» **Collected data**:

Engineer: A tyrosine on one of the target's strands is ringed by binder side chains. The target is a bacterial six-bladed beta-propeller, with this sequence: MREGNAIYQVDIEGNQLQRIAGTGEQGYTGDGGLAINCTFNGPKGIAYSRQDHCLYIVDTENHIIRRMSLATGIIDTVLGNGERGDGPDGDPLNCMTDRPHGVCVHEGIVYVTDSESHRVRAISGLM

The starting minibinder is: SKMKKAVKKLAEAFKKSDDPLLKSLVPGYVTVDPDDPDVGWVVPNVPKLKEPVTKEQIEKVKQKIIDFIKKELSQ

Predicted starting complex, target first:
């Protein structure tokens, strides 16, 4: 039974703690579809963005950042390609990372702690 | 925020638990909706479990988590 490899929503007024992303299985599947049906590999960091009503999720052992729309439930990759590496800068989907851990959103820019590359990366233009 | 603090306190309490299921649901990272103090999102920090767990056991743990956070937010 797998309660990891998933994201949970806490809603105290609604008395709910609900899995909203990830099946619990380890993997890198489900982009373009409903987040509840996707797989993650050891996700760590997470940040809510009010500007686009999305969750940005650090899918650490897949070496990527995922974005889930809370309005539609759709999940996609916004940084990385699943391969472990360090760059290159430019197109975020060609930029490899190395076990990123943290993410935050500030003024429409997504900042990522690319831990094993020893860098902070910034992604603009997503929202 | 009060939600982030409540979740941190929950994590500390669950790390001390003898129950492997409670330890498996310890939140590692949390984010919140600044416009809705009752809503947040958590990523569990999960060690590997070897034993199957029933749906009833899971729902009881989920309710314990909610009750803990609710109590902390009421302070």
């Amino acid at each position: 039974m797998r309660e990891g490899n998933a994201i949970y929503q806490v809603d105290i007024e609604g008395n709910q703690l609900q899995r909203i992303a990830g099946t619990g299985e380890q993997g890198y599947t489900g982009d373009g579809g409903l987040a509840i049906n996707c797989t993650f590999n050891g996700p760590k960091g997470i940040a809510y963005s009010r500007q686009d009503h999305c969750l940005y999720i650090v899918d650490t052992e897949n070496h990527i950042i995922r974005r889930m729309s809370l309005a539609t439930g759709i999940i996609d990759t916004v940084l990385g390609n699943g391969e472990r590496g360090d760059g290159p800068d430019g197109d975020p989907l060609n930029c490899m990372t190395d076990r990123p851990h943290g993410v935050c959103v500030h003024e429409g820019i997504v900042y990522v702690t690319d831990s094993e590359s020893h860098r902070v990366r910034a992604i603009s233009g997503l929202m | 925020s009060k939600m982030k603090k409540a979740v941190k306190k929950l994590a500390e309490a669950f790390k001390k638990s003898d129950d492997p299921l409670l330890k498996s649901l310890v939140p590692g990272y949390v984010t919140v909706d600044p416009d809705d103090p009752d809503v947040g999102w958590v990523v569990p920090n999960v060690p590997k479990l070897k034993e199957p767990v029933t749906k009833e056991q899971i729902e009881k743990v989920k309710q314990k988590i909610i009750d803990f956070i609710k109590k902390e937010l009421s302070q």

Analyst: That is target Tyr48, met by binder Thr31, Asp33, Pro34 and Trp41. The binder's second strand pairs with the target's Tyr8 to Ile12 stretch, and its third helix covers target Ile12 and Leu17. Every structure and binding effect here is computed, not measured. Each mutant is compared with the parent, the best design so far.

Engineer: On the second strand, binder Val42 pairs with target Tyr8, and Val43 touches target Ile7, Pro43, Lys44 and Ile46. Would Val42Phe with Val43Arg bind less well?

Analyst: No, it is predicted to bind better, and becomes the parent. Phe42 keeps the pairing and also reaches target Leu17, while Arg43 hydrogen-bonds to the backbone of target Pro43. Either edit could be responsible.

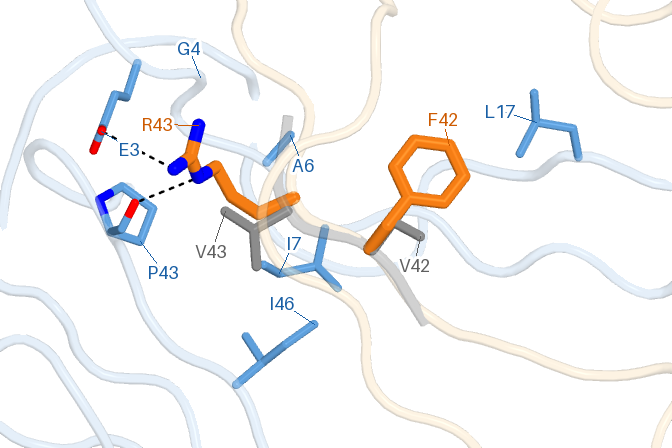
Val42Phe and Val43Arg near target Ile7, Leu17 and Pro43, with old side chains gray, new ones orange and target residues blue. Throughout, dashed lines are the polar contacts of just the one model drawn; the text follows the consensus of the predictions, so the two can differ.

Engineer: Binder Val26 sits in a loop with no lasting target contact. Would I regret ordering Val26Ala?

» **Task description**: Return every line in the records that includes the string "chains".

» **Answer to the exercise**:
Engineer: A tyrosine on one of the target's strands is ringed by binder side chains. The target is a bacterial six-bladed beta-propeller, with this sequence: MREGNAIYQVDIEGNQLQRIAGTGEQGYTGDGGLAINCTFNGPKGIAYSRQDHCLYIVDTENHIIRRMSLATGIIDTVLGNGERGDGPDGDPLNCMTDRPHGVCVHEGIVYVTDSESHRVRAISGLM
Val42Phe and Val43Arg near target Ile7, Leu17 and Pro43, with old side chains gray, new ones orange and target residues blue. Throughout, dashed lines are the polar contacts of just the one model drawn; the text follows the consensus of the predictions, so the two can differ.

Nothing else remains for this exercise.